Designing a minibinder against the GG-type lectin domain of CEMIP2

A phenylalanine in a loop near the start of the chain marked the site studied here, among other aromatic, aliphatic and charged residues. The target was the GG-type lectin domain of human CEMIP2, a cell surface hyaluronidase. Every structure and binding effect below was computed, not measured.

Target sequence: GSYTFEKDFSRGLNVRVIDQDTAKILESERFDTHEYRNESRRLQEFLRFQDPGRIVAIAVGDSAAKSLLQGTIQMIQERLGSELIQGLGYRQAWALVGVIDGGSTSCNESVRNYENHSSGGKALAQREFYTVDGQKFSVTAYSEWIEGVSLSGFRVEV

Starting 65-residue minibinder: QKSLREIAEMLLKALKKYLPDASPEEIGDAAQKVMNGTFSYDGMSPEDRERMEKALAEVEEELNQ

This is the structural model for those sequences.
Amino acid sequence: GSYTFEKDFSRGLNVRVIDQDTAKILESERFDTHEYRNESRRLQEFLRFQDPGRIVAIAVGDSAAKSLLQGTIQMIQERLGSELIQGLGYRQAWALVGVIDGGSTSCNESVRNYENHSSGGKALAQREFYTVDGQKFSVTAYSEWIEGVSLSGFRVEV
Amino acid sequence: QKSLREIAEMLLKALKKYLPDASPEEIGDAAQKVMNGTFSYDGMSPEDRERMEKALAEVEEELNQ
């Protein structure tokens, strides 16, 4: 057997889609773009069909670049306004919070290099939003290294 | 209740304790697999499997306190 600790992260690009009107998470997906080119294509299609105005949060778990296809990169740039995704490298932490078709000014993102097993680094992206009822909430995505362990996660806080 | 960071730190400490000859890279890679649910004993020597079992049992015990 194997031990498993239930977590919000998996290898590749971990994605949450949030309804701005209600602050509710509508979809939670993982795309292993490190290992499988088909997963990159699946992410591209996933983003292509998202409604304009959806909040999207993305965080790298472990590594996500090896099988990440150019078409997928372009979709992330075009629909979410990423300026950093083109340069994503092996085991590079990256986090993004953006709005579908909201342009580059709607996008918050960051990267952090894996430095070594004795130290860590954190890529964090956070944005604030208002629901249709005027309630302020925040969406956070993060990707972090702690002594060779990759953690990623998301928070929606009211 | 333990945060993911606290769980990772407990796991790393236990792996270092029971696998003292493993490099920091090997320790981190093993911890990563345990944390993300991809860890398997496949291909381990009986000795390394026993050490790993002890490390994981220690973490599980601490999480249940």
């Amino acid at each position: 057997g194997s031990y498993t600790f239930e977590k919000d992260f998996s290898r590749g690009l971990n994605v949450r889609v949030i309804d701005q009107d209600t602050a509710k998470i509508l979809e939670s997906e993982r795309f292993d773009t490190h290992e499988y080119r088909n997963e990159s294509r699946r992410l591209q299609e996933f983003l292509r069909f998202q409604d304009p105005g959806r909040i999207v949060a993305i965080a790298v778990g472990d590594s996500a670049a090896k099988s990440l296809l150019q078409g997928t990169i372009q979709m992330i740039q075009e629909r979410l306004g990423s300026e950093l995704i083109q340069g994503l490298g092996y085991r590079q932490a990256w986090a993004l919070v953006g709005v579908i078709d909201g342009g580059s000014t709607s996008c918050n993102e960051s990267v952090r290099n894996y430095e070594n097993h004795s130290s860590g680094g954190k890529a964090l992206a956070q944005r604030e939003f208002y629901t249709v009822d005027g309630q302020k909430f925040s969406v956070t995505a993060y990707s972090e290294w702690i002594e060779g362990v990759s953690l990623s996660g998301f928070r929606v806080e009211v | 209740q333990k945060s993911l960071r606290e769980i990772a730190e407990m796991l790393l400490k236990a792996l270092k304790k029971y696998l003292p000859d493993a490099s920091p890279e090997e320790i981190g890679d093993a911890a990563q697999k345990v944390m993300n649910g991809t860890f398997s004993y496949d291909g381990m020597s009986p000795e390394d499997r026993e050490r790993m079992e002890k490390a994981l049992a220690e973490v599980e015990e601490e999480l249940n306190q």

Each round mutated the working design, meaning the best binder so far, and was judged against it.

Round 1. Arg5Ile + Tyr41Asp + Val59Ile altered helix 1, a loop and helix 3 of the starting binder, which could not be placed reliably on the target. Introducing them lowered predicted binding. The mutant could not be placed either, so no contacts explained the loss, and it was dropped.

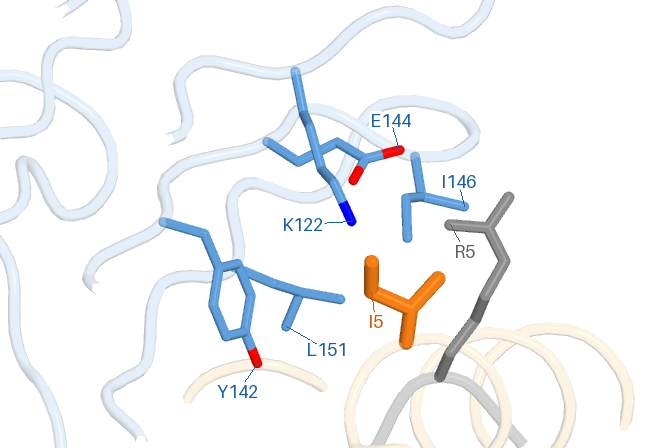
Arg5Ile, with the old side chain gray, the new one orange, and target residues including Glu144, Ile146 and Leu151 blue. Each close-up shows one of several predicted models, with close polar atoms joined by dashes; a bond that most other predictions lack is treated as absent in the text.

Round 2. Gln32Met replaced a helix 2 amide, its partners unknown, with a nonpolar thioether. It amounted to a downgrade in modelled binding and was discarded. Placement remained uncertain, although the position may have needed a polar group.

┄┄┄┄┄┄┄┄┄┄

Work instructions: Whatever lies between the line containing "Arg5Ile, with the" and the final line above, both included, must be returned exactly.

Your solution:
Arg5Ile, with the old side chain gray, the new one orange, and target residues including Glu144, Ile146 and Leu151 blue. Each close-up shows one of several predicted models, with close polar atoms joined by dashes; a bond that most other predictions lack is treated as absent in the text.

Round 2. Gln32Met replaced a helix 2 amide, its partners unknown, with a nonpolar thioether. It amounted to a downgrade in modelled binding and was discarded. Placement remained uncertain, although the position may have needed a polar group.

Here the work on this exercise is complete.